TASK INPUTS section start

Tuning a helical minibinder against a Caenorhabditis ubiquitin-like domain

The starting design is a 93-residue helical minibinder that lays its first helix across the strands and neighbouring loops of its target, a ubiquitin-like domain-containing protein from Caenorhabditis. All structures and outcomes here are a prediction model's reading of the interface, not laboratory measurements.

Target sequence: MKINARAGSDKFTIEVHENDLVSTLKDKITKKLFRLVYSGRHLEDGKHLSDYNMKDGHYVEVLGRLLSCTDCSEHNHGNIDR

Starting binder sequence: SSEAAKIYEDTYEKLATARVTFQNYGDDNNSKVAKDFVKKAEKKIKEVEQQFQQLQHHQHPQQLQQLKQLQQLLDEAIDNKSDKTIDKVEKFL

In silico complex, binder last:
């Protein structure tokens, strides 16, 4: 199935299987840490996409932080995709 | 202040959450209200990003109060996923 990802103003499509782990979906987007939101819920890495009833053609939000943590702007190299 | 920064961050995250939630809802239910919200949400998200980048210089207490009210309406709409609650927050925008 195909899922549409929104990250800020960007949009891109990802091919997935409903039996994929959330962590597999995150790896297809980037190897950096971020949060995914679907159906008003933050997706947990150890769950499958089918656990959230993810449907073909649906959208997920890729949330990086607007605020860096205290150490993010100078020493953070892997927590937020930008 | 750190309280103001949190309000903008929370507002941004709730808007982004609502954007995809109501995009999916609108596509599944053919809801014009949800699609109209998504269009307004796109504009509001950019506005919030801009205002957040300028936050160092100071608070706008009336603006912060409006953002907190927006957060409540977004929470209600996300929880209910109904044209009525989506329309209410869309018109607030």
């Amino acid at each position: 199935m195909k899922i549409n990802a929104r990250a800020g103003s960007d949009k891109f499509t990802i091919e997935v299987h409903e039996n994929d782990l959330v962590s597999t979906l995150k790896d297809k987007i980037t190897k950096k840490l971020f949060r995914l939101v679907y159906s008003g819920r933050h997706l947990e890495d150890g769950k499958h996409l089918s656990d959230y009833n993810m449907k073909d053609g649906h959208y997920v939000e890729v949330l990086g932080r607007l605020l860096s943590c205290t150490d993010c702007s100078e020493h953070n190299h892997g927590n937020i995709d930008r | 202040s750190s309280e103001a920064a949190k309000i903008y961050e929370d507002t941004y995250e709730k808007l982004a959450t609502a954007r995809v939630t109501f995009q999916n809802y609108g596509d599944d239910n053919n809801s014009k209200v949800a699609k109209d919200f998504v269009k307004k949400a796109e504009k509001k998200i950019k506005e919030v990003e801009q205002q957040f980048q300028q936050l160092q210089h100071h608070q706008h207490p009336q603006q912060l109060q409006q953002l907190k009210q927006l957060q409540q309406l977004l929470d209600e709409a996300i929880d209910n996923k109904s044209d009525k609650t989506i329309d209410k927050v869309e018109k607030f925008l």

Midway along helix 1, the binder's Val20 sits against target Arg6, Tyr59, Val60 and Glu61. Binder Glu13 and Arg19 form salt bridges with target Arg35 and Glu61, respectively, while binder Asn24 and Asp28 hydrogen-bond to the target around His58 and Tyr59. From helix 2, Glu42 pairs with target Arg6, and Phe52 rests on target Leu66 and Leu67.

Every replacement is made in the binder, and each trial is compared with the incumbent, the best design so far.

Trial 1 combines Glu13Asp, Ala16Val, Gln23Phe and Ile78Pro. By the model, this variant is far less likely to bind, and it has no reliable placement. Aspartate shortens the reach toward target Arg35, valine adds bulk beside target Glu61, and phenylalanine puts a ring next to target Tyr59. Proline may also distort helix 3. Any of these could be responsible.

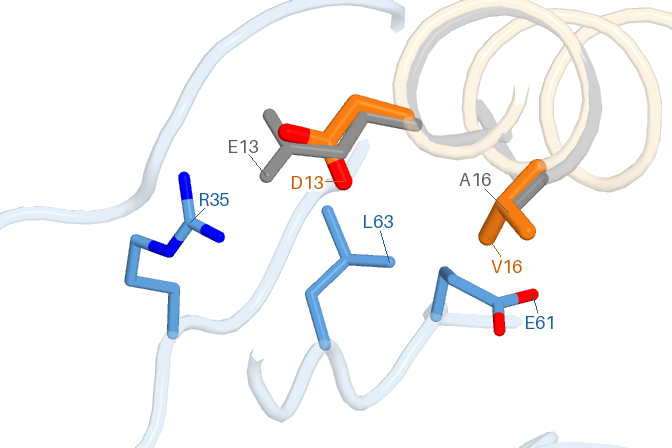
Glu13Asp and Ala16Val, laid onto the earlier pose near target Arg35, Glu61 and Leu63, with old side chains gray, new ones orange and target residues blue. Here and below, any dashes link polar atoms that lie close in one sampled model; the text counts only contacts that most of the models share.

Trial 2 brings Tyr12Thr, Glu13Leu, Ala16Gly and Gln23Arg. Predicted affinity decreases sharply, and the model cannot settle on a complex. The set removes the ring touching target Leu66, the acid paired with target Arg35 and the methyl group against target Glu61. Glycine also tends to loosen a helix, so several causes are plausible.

TASK INPUTS section end

◆ **WORK REQUIRED**
Retype the entries above word for word, minus any images.

◆ **OUTPUT BELOW**
Tuning a helical minibinder against a Caenorhabditis ubiquitin-like domain

The starting design is a 93-residue helical minibinder that lays its first helix across the strands and neighbouring loops of its target, a ubiquitin-like domain-containing protein from Caenorhabditis. All structures and outcomes here are a prediction model's reading of the interface, not laboratory measurements.

Target sequence: MKINARAGSDKFTIEVHENDLVSTLKDKITKKLFRLVYSGRHLEDGKHLSDYNMKDGHYVEVLGRLLSCTDCSEHNHGNIDR

Starting binder sequence: SSEAAKIYEDTYEKLATARVTFQNYGDDNNSKVAKDFVKKAEKKIKEVEQQFQQLQHHQHPQQLQQLKQLQQLLDEAIDNKSDKTIDKVEKFL

In silico complex, binder last:
């Protein structure tokens, strides 16, 4: 199935299987840490996409932080995709 | 202040959450209200990003109060996923 990802103003499509782990979906987007939101819920890495009833053609939000943590702007190299 | 920064961050995250939630809802239910919200949400998200980048210089207490009210309406709409609650927050925008 195909899922549409929104990250800020960007949009891109990802091919997935409903039996994929959330962590597999995150790896297809980037190897950096971020949060995914679907159906008003933050997706947990150890769950499958089918656990959230993810449907073909649906959208997920890729949330990086607007605020860096205290150490993010100078020493953070892997927590937020930008 | 750190309280103001949190309000903008929370507002941004709730808007982004609502954007995809109501995009999916609108596509599944053919809801014009949800699609109209998504269009307004796109504009509001950019506005919030801009205002957040300028936050160092100071608070706008009336603006912060409006953002907190927006957060409540977004929470209600996300929880209910109904044209009525989506329309209410869309018109607030």
């Amino acid at each position: 199935m195909k899922i549409n990802a929104r990250a800020g103003s960007d949009k891109f499509t990802i091919e997935v299987h409903e039996n994929d782990l959330v962590s597999t979906l995150k790896d297809k987007i980037t190897k950096k840490l971020f949060r995914l939101v679907y159906s008003g819920r933050h997706l947990e890495d150890g769950k499958h996409l089918s656990d959230y009833n993810m449907k073909d053609g649906h959208y997920v939000e890729v949330l990086g932080r607007l605020l860096s943590c205290t150490d993010c702007s100078e020493h953070n190299h892997g927590n937020i995709d930008r | 202040s750190s309280e103001a920064a949190k309000i903008y961050e929370d507002t941004y995250e709730k808007l982004a959450t609502a954007r995809v939630t109501f995009q999916n809802y609108g596509d599944d239910n053919n809801s014009k209200v949800a699609k109209d919200f998504v269009k307004k949400a796109e504009k509001k998200i950019k506005e919030v990003e801009q205002q957040f980048q300028q936050l160092q210089h100071h608070q706008h207490p009336q603006q912060l109060q409006q953002l907190k009210q927006l957060q409540q309406l977004l929470d209600e709409a996300i929880d209910n996923k109904s044209d009525k609650t989506i329309d209410k927050v869309e018109k607030f925008l």

Midway along helix 1, the binder's Val20 sits against target Arg6, Tyr59, Val60 and Glu61. Binder Glu13 and Arg19 form salt bridges with target Arg35 and Glu61, respectively, while binder Asn24 and Asp28 hydrogen-bond to the target around His58 and Tyr59. From helix 2, Glu42 pairs with target Arg6, and Phe52 rests on target Leu66 and Leu67.

Every replacement is made in the binder, and each trial is compared with the incumbent, the best design so far.

Trial 1 combines Glu13Asp, Ala16Val, Gln23Phe and Ile78Pro. By the model, this variant is far less likely to bind, and it has no reliable placement. Aspartate shortens the reach toward target Arg35, valine adds bulk beside target Glu61, and phenylalanine puts a ring next to target Tyr59. Proline may also distort helix 3. Any of these could be responsible.

Glu13Asp and Ala16Val, laid onto the earlier pose near target Arg35, Glu61 and Leu63, with old side chains gray, new ones orange and target residues blue. Here and below, any dashes link polar atoms that lie close in one sampled model; the text counts only contacts that most of the models share.

Trial 2 brings Tyr12Thr, Glu13Leu, Ala16Gly and Gln23Arg. Predicted affinity decreases sharply, and the model cannot settle on a complex. The set removes the ring touching target Leu66, the acid paired with target Arg35 and the methyl group against target Glu61. Glycine also tends to loosen a helix, so several causes are plausible.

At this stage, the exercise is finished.